Published: Sunday, September 15, 2013
Updated: Sunday, September 15, 2013 22:09
The Hillside Generation - The lines in Hillside have been shockingly manageable thus far this year, and we have a theory: the Hillside generation is expiring. Those of us who are seniors still remember the days when we lived on Lower Campus and we could get Hillside food on our meal plan—the days when we could sit at a high table, do our philosophy reading, sip coffee that actually tasted like coffee, and generally feel fancy, all on our meal plan. The juniors too remember when Hillside was financially accessible, albeit a 15 minute walk. But for the younger half of the student body, Hillside has always been a maybe-once-a-month splurge. Yes, by the time you get to junior or senior year and you no longer have a meal plan, you can use your precious flex plan dollars anywhere you choose, but if you’ve not cultivated the same love of Hillside that burned fiercely in the hearts of your predecessors, will you really start frequenting the posh campus cafe now? Our guess is no, you will not. And the lines will remain short for those of us who do need our weekly fix of a Hillside burger. And we deem that a good thing.
Watch This Now - We have, in the past, used this column as a forum through which to promote our favorite YouTube videos, and we see no reason to stop now. So heed our advice and look up “The Fox.” It’s a music video with 29 million views, and it poses a deeply philosophical question in a visually interesting way. Equal parts catchy, disturbing, and hilarious, watch it now so you can say you liked “The Fox” before it was cool. Because everyone wants to be that guy.

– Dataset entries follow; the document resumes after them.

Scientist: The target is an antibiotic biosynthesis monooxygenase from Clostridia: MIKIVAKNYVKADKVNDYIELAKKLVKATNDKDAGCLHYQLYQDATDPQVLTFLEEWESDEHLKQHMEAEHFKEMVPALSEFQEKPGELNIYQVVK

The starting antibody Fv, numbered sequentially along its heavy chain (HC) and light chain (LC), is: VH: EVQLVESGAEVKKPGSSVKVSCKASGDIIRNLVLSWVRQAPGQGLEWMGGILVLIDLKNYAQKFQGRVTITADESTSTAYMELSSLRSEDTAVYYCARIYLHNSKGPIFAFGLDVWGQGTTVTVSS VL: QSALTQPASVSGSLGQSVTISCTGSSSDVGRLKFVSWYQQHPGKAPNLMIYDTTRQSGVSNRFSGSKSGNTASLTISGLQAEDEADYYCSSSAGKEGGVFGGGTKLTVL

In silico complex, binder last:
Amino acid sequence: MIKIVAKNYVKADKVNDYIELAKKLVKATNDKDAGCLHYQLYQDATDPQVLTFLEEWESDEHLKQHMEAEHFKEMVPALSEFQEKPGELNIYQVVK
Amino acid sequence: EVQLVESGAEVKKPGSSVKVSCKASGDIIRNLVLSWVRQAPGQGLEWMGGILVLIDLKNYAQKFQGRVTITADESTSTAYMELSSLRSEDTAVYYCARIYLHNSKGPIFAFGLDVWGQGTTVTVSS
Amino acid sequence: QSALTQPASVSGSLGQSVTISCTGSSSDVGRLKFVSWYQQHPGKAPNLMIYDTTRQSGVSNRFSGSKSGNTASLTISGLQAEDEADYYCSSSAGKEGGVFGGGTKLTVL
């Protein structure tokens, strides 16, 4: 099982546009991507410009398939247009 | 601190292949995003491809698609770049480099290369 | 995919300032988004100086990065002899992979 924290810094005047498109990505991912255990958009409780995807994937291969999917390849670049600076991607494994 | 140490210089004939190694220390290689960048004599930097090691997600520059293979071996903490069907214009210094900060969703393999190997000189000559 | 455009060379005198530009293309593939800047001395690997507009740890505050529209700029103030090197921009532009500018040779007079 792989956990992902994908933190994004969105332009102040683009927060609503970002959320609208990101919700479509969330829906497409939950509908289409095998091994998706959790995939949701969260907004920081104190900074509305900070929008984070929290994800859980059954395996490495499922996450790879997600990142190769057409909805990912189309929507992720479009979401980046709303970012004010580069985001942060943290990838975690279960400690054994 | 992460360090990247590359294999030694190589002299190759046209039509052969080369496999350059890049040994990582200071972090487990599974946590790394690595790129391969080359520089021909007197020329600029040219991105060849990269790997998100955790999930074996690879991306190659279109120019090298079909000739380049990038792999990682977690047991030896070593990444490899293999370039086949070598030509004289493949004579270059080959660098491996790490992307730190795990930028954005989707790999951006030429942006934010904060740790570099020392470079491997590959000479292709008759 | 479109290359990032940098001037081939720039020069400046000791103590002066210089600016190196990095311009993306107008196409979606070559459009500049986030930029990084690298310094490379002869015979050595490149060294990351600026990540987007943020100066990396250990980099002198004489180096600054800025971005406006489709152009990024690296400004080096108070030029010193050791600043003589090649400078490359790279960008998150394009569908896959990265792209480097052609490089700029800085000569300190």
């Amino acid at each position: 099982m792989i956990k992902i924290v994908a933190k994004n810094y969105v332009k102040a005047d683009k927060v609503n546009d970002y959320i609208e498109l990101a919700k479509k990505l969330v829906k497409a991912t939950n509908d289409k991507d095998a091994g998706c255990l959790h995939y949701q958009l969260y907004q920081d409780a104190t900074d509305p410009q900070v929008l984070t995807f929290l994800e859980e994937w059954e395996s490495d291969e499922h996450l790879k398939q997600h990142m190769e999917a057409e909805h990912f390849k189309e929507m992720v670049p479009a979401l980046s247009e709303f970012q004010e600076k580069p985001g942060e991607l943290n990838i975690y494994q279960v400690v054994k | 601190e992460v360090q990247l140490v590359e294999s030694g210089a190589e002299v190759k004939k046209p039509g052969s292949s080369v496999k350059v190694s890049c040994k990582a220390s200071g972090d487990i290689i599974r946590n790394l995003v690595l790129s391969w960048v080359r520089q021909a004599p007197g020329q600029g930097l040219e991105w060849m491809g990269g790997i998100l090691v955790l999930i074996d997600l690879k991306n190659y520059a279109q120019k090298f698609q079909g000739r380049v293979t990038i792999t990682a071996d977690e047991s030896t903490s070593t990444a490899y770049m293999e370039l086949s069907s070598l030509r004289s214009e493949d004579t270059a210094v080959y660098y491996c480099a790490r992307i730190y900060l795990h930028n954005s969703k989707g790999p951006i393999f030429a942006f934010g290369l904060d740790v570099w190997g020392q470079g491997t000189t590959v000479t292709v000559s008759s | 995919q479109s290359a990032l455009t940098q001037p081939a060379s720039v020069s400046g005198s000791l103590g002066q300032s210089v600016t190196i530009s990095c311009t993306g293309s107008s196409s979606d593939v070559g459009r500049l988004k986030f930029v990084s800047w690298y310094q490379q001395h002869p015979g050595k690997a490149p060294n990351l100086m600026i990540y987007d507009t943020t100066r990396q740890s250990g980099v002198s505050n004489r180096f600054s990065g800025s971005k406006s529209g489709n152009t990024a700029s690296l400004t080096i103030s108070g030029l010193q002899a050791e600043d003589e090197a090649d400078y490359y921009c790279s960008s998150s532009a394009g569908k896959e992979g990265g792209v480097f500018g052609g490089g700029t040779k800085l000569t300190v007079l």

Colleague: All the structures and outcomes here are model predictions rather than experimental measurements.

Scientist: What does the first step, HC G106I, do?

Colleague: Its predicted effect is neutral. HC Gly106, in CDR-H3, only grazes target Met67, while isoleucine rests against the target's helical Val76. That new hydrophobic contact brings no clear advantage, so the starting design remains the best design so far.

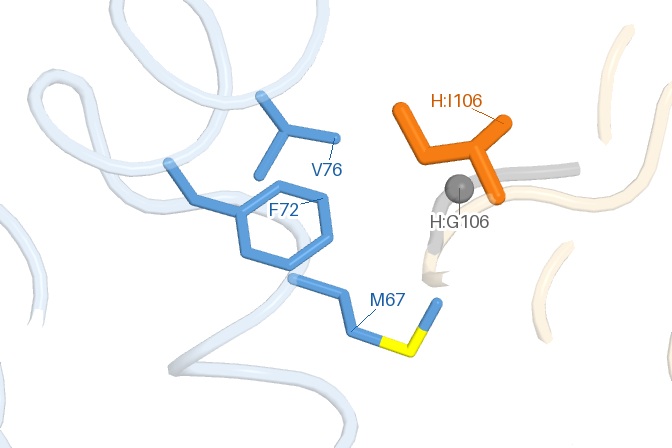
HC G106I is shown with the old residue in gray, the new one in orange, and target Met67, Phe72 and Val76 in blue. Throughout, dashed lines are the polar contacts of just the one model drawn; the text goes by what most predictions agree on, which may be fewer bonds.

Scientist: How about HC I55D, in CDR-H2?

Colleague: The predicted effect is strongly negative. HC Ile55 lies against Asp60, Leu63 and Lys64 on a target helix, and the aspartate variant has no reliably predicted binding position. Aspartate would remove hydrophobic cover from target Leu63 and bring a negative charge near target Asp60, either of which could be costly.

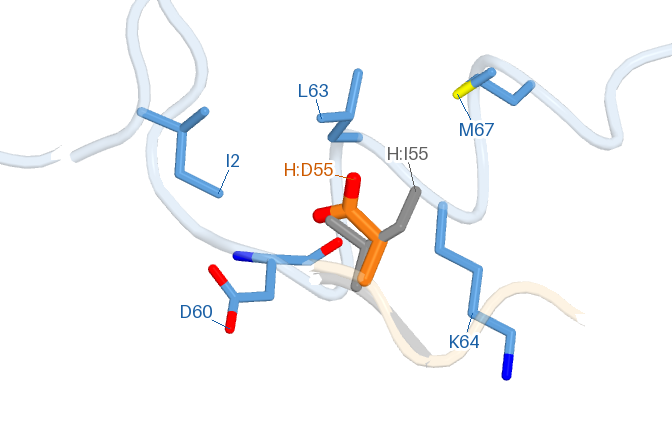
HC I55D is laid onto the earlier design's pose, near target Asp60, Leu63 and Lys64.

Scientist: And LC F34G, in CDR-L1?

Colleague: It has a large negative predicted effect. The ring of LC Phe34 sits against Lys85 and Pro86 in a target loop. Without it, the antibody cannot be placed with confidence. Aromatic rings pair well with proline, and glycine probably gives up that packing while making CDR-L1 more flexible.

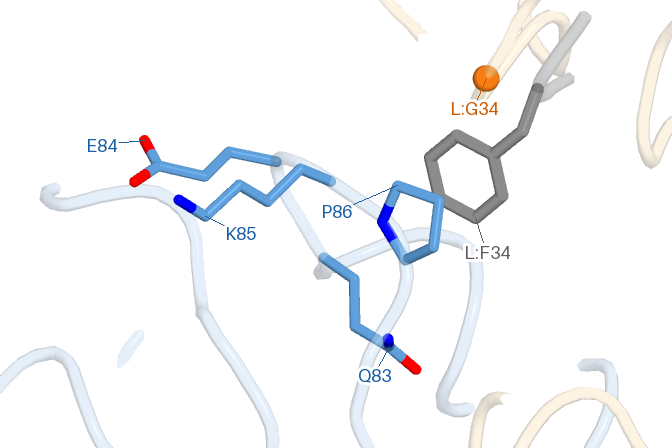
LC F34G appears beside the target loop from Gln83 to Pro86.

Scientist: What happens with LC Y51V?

A Loss Angeles - So I guess our ritual Thumbs Up of the football team could only take them so far. It was not enough to help them defeat the Trojans of the University of Southern California. This Thumbs Down is not directed at the football team, but rather at ourselves for our hubris. We shall not be so vain in future weeks, and maybe the now humble, self-aware vibes we are sending to the football team will catapult them to victory.
Sucks to Sock - What’s the worst part about cold weather? You have to wear socks. There’s no getting around it. This adds at least 30 seconds to your getting-ready time—probably more, if the shoes you’re planning on wearing have laces on them (we loathe the person who decided Velcro is unacceptable for people over the age of six)—and when you take them off, they’re sweaty and gross and sometimes you even feel the need to wash your hands after peeling them off your feet—the unquestionably weirdest and most disliked body part. Also, socks are the item of clothing that you really cannot get away with wearing two days in a row. Because after one wear, they’re slightly damp and they probably smell, so it’s straight to the laundry basket for them. This means you have to buy about a billion pairs so you don’t have to do laundry every five days. Which means two billion socks to keep track of—a difficult feet (see what we did there?) when those evil washers and dryers steal a handful every time you actually have to do laundry because you’ve made it through your drawer full of socks. And then what do you do with the one sock? The whole ordeal is enough to make us want to quit school, pack up, and move to Hawaii where we hear socks aren’t even a thing.